◆ DIRECTIONS
Below are records; write all of them out exactly.

■ ■ ■ ■ ■ ■ ■

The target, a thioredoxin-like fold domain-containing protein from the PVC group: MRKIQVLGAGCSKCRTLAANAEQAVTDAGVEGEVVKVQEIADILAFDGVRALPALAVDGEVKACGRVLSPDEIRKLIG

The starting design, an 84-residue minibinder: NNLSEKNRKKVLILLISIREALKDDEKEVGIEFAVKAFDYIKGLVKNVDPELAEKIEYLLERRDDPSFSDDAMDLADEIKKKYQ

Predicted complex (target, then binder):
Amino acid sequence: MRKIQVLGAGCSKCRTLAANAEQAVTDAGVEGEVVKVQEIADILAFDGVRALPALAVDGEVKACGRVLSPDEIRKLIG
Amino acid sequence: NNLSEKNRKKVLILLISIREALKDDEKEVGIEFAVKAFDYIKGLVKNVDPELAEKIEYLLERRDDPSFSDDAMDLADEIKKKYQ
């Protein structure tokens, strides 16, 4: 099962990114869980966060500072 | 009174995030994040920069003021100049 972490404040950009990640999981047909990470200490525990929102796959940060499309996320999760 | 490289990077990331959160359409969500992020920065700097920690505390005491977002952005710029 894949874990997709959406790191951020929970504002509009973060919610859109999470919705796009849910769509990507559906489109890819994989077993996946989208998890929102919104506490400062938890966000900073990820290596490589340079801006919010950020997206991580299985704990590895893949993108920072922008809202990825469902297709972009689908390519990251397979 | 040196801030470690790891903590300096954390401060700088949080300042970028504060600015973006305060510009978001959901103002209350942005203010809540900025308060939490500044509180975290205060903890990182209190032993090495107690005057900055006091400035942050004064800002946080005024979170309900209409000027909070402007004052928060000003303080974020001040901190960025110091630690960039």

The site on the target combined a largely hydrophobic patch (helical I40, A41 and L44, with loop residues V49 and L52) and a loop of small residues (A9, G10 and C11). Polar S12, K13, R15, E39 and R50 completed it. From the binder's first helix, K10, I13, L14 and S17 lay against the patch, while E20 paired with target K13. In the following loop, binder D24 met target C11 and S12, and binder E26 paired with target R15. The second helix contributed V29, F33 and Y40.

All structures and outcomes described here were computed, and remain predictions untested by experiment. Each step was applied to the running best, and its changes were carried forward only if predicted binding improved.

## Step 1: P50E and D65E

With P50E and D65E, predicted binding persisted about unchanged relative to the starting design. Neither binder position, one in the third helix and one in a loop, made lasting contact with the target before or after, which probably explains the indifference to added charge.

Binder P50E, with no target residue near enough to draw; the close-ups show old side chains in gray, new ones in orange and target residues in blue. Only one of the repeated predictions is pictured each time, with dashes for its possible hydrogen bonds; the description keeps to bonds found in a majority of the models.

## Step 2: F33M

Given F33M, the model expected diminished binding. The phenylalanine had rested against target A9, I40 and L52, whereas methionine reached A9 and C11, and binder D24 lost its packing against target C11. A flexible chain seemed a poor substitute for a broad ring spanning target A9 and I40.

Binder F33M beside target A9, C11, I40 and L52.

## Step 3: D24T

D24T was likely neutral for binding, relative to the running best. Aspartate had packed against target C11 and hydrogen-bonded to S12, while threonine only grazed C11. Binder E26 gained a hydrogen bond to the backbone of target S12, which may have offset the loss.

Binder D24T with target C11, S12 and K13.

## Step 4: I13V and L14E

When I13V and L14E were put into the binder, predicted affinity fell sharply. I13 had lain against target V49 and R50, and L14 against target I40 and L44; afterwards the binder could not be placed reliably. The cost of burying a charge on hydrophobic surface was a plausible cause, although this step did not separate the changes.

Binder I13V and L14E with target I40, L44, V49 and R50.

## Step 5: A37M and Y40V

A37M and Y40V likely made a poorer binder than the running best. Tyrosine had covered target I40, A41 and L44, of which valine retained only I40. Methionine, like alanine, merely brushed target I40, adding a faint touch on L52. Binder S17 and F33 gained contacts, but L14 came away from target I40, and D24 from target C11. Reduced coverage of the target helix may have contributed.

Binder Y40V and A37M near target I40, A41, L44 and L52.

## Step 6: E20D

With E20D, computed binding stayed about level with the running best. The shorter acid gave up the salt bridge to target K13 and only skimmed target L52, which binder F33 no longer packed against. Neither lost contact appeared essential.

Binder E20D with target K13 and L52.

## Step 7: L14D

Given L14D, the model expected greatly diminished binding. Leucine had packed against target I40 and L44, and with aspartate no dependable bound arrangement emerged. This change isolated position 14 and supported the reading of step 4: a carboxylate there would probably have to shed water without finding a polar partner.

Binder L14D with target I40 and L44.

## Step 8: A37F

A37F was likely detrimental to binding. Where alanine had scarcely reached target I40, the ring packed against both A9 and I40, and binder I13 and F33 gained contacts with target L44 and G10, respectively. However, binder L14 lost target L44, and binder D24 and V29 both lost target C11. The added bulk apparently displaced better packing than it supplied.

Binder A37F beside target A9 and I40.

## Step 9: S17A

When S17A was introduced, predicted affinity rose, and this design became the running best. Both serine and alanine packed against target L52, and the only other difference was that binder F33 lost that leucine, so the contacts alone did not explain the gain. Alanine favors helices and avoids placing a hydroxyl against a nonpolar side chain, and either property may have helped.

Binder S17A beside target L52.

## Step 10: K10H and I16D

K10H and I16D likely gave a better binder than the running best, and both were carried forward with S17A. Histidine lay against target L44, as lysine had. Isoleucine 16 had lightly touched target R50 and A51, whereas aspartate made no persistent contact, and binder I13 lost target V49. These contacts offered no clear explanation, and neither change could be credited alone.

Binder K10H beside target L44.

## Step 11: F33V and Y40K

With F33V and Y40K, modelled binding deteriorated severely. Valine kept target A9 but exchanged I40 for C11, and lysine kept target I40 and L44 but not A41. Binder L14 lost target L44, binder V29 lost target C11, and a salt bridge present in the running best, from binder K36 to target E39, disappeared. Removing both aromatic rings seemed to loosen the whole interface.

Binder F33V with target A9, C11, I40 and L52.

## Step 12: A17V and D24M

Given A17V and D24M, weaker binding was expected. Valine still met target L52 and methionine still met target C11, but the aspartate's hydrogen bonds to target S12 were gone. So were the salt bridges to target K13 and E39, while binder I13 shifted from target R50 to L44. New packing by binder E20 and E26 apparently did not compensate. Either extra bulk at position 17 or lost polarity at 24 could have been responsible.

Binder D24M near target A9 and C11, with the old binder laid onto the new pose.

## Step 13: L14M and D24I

■ ■ ■ ■ ■ ■ ■

◆ TASK ANSWER
The target, a thioredoxin-like fold domain-containing protein from the PVC group: MRKIQVLGAGCSKCRTLAANAEQAVTDAGVEGEVVKVQEIADILAFDGVRALPALAVDGEVKACGRVLSPDEIRKLIG

The starting design, an 84-residue minibinder: NNLSEKNRKKVLILLISIREALKDDEKEVGIEFAVKAFDYIKGLVKNVDPELAEKIEYLLERRDDPSFSDDAMDLADEIKKKYQ

Predicted complex (target, then binder):
Amino acid sequence: MRKIQVLGAGCSKCRTLAANAEQAVTDAGVEGEVVKVQEIADILAFDGVRALPALAVDGEVKACGRVLSPDEIRKLIG
Amino acid sequence: NNLSEKNRKKVLILLISIREALKDDEKEVGIEFAVKAFDYIKGLVKNVDPELAEKIEYLLERRDDPSFSDDAMDLADEIKKKYQ
């Protein structure tokens, strides 16, 4: 099962990114869980966060500072 | 009174995030994040920069003021100049 972490404040950009990640999981047909990470200490525990929102796959940060499309996320999760 | 490289990077990331959160359409969500992020920065700097920690505390005491977002952005710029 894949874990997709959406790191951020929970504002509009973060919610859109999470919705796009849910769509990507559906489109890819994989077993996946989208998890929102919104506490400062938890966000900073990820290596490589340079801006919010950020997206991580299985704990590895893949993108920072922008809202990825469902297709972009689908390519990251397979 | 040196801030470690790891903590300096954390401060700088949080300042970028504060600015973006305060510009978001959901103002209350942005203010809540900025308060939490500044509180975290205060903890990182209190032993090495107690005057900055006091400035942050004064800002946080005024979170309900209409000027909070402007004052928060000003303080974020001040901190960025110091630690960039």

The site on the target combined a largely hydrophobic patch (helical I40, A41 and L44, with loop residues V49 and L52) and a loop of small residues (A9, G10 and C11). Polar S12, K13, R15, E39 and R50 completed it. From the binder's first helix, K10, I13, L14 and S17 lay against the patch, while E20 paired with target K13. In the following loop, binder D24 met target C11 and S12, and binder E26 paired with target R15. The second helix contributed V29, F33 and Y40.

All structures and outcomes described here were computed, and remain predictions untested by experiment. Each step was applied to the running best, and its changes were carried forward only if predicted binding improved.

## Step 1: P50E and D65E

With P50E and D65E, predicted binding persisted about unchanged relative to the starting design. Neither binder position, one in the third helix and one in a loop, made lasting contact with the target before or after, which probably explains the indifference to added charge.

Binder P50E, with no target residue near enough to draw; the close-ups show old side chains in gray, new ones in orange and target residues in blue. Only one of the repeated predictions is pictured each time, with dashes for its possible hydrogen bonds; the description keeps to bonds found in a majority of the models.

## Step 2: F33M

Given F33M, the model expected diminished binding. The phenylalanine had rested against target A9, I40 and L52, whereas methionine reached A9 and C11, and binder D24 lost its packing against target C11. A flexible chain seemed a poor substitute for a broad ring spanning target A9 and I40.

Binder F33M beside target A9, C11, I40 and L52.

## Step 3: D24T

D24T was likely neutral for binding, relative to the running best. Aspartate had packed against target C11 and hydrogen-bonded to S12, while threonine only grazed C11. Binder E26 gained a hydrogen bond to the backbone of target S12, which may have offset the loss.

Binder D24T with target C11, S12 and K13.

## Step 4: I13V and L14E

When I13V and L14E were put into the binder, predicted affinity fell sharply. I13 had lain against target V49 and R50, and L14 against target I40 and L44; afterwards the binder could not be placed reliably. The cost of burying a charge on hydrophobic surface was a plausible cause, although this step did not separate the changes.

Binder I13V and L14E with target I40, L44, V49 and R50.

## Step 5: A37M and Y40V

A37M and Y40V likely made a poorer binder than the running best. Tyrosine had covered target I40, A41 and L44, of which valine retained only I40. Methionine, like alanine, merely brushed target I40, adding a faint touch on L52. Binder S17 and F33 gained contacts, but L14 came away from target I40, and D24 from target C11. Reduced coverage of the target helix may have contributed.

Binder Y40V and A37M near target I40, A41, L44 and L52.

## Step 6: E20D

With E20D, computed binding stayed about level with the running best. The shorter acid gave up the salt bridge to target K13 and only skimmed target L52, which binder F33 no longer packed against. Neither lost contact appeared essential.

Binder E20D with target K13 and L52.

## Step 7: L14D

Given L14D, the model expected greatly diminished binding. Leucine had packed against target I40 and L44, and with aspartate no dependable bound arrangement emerged. This change isolated position 14 and supported the reading of step 4: a carboxylate there would probably have to shed water without finding a polar partner.

Binder L14D with target I40 and L44.

## Step 8: A37F

A37F was likely detrimental to binding. Where alanine had scarcely reached target I40, the ring packed against both A9 and I40, and binder I13 and F33 gained contacts with target L44 and G10, respectively. However, binder L14 lost target L44, and binder D24 and V29 both lost target C11. The added bulk apparently displaced better packing than it supplied.

Binder A37F beside target A9 and I40.

## Step 9: S17A

When S17A was introduced, predicted affinity rose, and this design became the running best. Both serine and alanine packed against target L52, and the only other difference was that binder F33 lost that leucine, so the contacts alone did not explain the gain. Alanine favors helices and avoids placing a hydroxyl against a nonpolar side chain, and either property may have helped.

Binder S17A beside target L52.

## Step 10: K10H and I16D

K10H and I16D likely gave a better binder than the running best, and both were carried forward with S17A. Histidine lay against target L44, as lysine had. Isoleucine 16 had lightly touched target R50 and A51, whereas aspartate made no persistent contact, and binder I13 lost target V49. These contacts offered no clear explanation, and neither change could be credited alone.

Binder K10H beside target L44.

## Step 11: F33V and Y40K

With F33V and Y40K, modelled binding deteriorated severely. Valine kept target A9 but exchanged I40 for C11, and lysine kept target I40 and L44 but not A41. Binder L14 lost target L44, binder V29 lost target C11, and a salt bridge present in the running best, from binder K36 to target E39, disappeared. Removing both aromatic rings seemed to loosen the whole interface.

Binder F33V with target A9, C11, I40 and L52.

## Step 12: A17V and D24M

Given A17V and D24M, weaker binding was expected. Valine still met target L52 and methionine still met target C11, but the aspartate's hydrogen bonds to target S12 were gone. So were the salt bridges to target K13 and E39, while binder I13 shifted from target R50 to L44. New packing by binder E20 and E26 apparently did not compensate. Either extra bulk at position 17 or lost polarity at 24 could have been responsible.

Binder D24M near target A9 and C11, with the old binder laid onto the new pose.

## Step 13: L14M and D24I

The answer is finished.